Fish travel over land pretty fast nowadays.
Most of the fish caught by Florida fisherman are sold in other states. And most of the fish eaten in Florida restaurants come from foreign waters. Gone are the days when local fisherman sold their catches to local restaurants.
Sandi Geller, owner of Aqua Bella in Gulfport, said her grouper is fresh, never frozen, before it becomes grouper nuggets or a grouper sandwich. Her customers wouldn't stand for less.
Most of her grouper is caught far out in the Gulf of Mexico, transferred to trucks in Miami and arrives at Aqua Bella, Geller's waterfront restaurant, by land, not sea. From ocean to dinner plate, the process takes a few days at most.
All deep-water fishing closed June 27 until next year, meaning the supply of grouper will decline and the price will climb. Commercial fisherman can catch grouper in shallow water, but the haul is generally smaller.
Geller wishes there were more local fish markets in Gulfport where fisherman could sell their catch. Fishermen who work out of Madeira Beach said they would happily stock such a market. They fear the local market will entirely disappear soon.
It is almost inevitable to see grouper on the menu of Tampa Bay's seafood restaurants. It's a tradition kept alive by fishermen from Miami to Mexico and South America.
The tight regulations to protect fish supplies and the efficient importing system in the global market mean big shifts in the way commercial fishermen earn a living.
In a state surrounded by water, where tourists and locals are accustomed to eating the catch of the day from the backyard ocean, many people aren't aware of the big changes taking place.
If the current trends continue, Bobby Spaeth, the president of Maderia Beach Seafood, said, "All fish houses would be gone in Florida in three years."

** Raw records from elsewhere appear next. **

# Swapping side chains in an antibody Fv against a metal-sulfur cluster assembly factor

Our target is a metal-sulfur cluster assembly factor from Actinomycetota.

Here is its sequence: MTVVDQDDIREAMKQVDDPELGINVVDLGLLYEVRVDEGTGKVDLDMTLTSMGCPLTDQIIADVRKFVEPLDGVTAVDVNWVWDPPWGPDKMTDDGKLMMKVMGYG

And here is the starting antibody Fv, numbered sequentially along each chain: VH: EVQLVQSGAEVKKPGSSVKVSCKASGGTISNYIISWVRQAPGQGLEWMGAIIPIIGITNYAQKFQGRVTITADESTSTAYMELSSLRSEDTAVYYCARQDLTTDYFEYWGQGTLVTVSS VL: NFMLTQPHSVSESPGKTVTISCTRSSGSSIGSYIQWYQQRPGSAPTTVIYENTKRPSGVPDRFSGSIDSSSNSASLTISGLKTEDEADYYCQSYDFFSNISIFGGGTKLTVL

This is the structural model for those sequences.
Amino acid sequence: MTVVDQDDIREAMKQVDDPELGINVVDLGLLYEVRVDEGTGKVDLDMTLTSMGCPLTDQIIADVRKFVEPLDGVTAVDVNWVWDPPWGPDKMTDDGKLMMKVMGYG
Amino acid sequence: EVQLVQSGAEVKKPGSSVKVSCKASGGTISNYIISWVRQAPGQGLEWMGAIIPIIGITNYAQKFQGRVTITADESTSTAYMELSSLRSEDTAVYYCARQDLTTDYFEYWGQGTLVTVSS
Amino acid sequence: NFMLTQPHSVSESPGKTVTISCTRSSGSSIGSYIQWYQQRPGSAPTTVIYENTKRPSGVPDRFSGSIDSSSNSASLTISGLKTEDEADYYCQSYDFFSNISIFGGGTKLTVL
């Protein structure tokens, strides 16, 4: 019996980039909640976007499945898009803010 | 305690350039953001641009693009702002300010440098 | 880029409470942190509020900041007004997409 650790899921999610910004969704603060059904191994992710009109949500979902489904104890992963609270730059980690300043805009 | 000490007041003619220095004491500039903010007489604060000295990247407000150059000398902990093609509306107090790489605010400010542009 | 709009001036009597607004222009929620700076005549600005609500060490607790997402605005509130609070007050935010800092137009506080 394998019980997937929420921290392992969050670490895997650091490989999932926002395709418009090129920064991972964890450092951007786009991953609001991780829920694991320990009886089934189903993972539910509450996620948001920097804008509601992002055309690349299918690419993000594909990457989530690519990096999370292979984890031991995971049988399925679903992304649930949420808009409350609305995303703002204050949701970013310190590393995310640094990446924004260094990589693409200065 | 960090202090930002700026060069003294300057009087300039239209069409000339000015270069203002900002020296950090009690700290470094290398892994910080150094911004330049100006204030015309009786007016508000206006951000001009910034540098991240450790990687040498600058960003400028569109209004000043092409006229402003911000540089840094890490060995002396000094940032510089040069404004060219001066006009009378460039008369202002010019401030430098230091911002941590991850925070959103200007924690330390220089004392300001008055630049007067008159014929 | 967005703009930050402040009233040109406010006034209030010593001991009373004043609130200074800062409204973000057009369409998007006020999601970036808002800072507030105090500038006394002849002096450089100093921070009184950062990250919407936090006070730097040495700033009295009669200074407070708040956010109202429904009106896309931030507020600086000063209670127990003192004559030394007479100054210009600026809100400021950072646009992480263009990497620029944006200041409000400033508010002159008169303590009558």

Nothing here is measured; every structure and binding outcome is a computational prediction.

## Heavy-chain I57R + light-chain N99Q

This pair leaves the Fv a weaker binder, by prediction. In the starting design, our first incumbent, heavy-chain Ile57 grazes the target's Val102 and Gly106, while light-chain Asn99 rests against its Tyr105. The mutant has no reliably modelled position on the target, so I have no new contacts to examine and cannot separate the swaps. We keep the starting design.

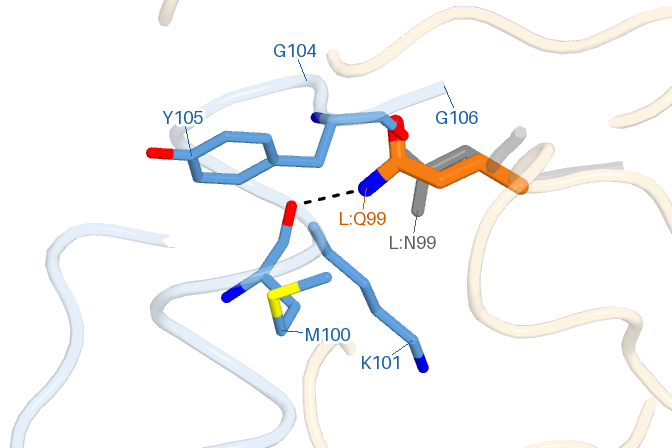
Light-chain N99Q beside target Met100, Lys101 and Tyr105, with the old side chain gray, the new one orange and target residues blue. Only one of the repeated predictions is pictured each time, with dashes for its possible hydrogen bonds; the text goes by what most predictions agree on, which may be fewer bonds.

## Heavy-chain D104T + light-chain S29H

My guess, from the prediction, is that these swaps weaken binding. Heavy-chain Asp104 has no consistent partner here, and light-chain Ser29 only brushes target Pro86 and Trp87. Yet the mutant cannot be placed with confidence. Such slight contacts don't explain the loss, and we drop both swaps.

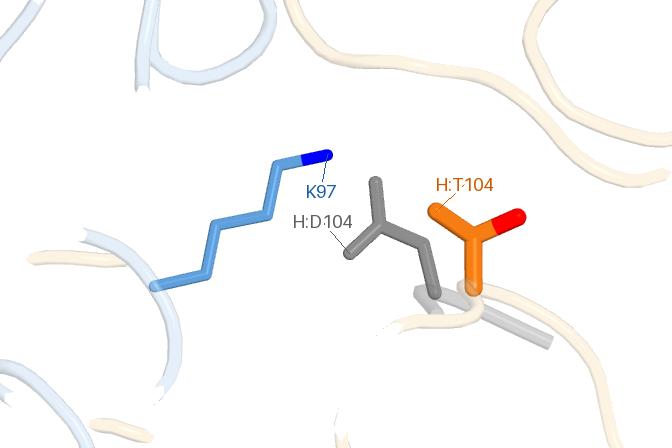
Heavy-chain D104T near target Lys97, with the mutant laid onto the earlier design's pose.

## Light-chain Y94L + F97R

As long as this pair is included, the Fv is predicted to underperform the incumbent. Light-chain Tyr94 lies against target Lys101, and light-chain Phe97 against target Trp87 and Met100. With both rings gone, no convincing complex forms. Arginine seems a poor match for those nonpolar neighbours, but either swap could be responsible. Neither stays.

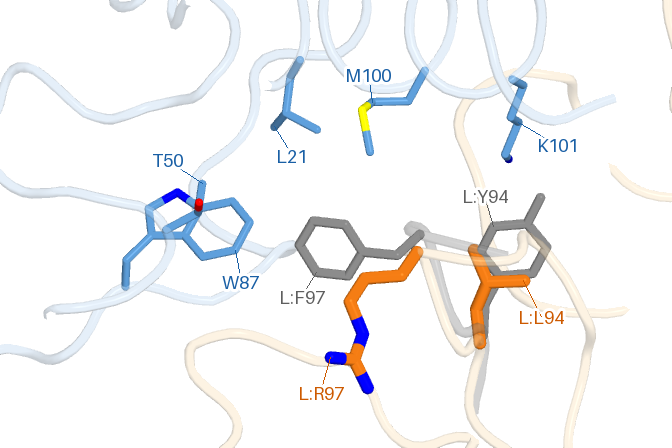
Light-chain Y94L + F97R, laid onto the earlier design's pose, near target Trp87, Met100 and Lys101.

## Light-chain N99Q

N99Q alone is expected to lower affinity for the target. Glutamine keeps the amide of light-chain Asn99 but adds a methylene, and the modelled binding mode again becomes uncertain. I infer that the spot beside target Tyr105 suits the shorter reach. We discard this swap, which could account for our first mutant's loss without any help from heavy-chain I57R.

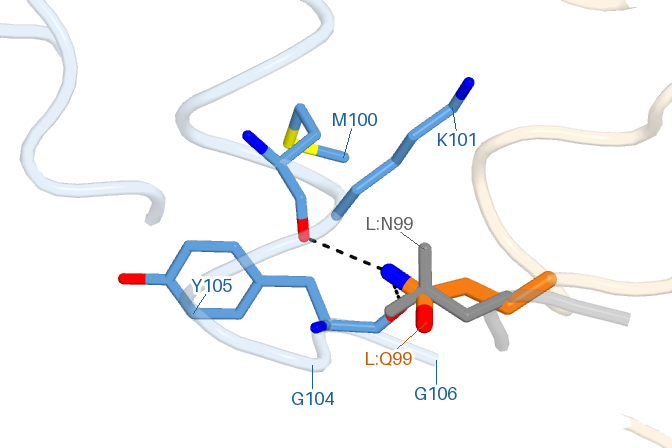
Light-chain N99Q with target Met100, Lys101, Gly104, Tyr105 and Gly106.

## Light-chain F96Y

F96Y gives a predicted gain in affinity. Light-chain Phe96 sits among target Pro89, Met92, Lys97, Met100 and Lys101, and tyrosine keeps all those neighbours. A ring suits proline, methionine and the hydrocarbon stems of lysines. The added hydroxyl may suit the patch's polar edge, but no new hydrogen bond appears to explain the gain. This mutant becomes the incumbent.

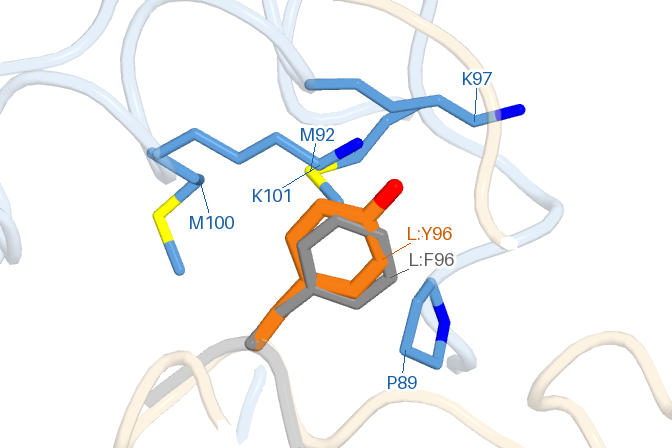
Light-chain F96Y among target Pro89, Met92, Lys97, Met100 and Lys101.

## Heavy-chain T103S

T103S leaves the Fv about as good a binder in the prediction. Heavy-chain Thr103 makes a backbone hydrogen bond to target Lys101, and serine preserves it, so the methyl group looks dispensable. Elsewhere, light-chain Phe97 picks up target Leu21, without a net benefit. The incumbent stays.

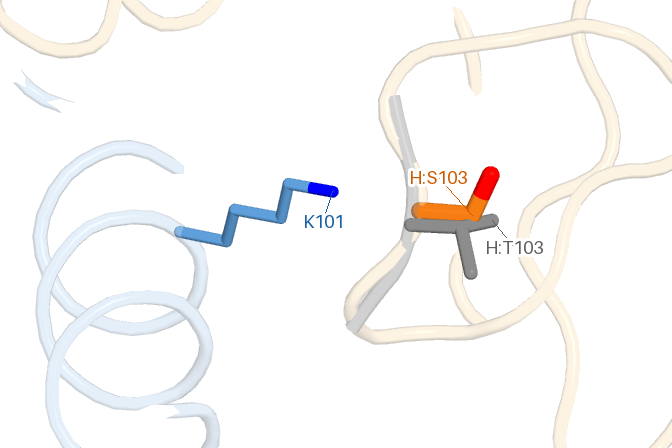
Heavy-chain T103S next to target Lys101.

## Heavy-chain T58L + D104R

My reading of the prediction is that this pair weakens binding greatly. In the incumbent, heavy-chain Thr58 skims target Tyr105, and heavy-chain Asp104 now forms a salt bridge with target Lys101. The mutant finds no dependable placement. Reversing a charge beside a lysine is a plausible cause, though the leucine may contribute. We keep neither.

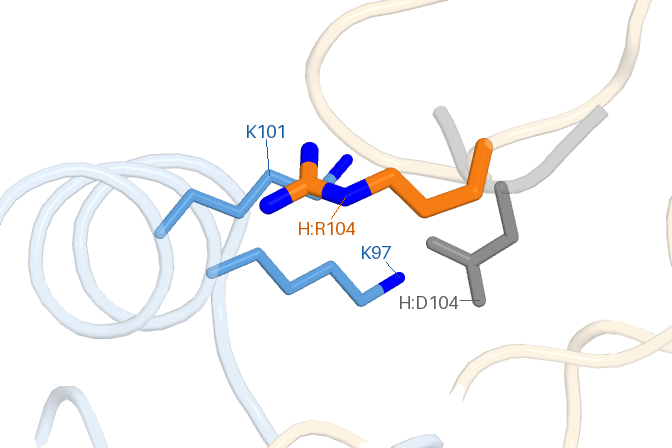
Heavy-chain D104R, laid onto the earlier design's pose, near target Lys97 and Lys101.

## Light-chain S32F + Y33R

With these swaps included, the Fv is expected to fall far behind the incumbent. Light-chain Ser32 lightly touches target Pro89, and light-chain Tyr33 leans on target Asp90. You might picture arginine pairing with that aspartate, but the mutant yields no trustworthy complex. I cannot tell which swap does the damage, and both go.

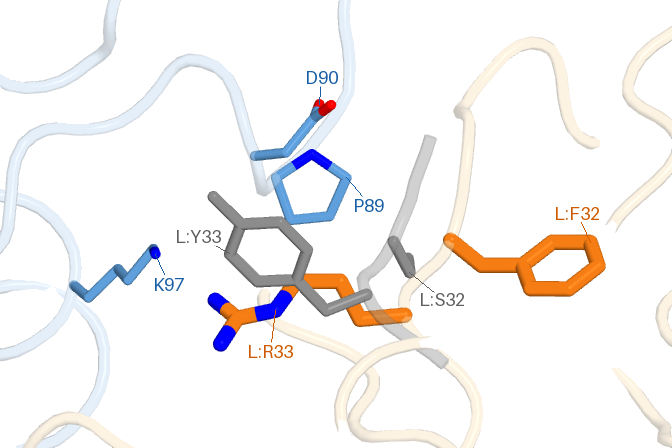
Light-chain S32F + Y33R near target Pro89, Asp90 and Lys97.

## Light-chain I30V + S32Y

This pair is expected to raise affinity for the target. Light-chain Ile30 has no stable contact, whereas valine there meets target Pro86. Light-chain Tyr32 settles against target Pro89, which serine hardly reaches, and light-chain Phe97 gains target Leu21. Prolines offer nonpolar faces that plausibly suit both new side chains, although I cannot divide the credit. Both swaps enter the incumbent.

A federal plan limiting or banning certain commercial harvests in order to replenish several species has been place since 2003. The goal is to increase grouper stocks, by reducing the commercial haul by 9.4 percent over three years. After that, the Gulf of Mexico Fishery Management Council will assess the results and increase or decrease the annual limit.
Dan Miller, a coordinator at the Florida Fish and Wildlife agency said the regulation hasn't caused any noteworthy improvements yet, he said.
"But it will."
Last year, commercial fishermen could haul in 10,000 pounds of grouper every trip out to sea.
The trip limit was reduced to 6,000 pounds this year until June 27, when the deep water commercial fishing was closed for the rest of 2006, according to Kim Amendola of the National Oceanic and Atmospheric Administration.
Commercial fisheries caught about 3.3 million pounds of grouper in 2001.That decreased to 2.8 million in 2003, the latest year for which data is available.
The competition with a global fish market has been tough. At the local Publix, for example, shrimp is from Thailand, salmon is from Chile and perch fillet is from Lake Victoria in Kenya.
At Aqua Bella, 70 percent of the fish is from a Miami wholesale company.
The wholesaler gives Geller options for a wider variety of fish, about 30 percent lower prices, and greater quantities than those of local fish markets.
"It's like Wal-Mart," she said.
The waterfront bar and grill gets 230 pounds of fish every week. Of that, 175 pounds is grouper.
Ken Moroz, an accountant at Madeira Beach Seafood, said there is no way to compete with cheaper fish from around the world. For example, the price for a red grouper was $3.30 per pound at the Madeira Beach Seafood Co. last week. Miami wholesalers were charging $2.90.
Instead of competing with globally imported fish, most of the Florida fish companies transport their products out of state. About 90 percent of Madeira Beach Seafood's fish goes north to places like Chicago, New York and Canada. A shipment that leaves on Saturday will be on a Manhattan menu by Sunday evening.
Odney Baker, a well-tanned fisherman, was busy getting ready to head out on the Miss Blanca from the Madeira Beach dock last week. He worked as a construction worker for two months to fill a void in his salary last year.
"Too much regulation," he said with a wrinkle between his eyebrows.
A fisherman for 20 years, he has seen a drastic change in the fishing industry.
"We are getting way less fish," he said.
Spaeth has been an advocate for commercial fishing. Spaeth said many government regulations have been too harsh for the industry.
Back in Gulfport, Geller's business is doing well. Her customers get the Florida dining experience, including a white sand beach and blue water to gaze upon. They don't seem to care where the grouper comes from, as long as it's fresh.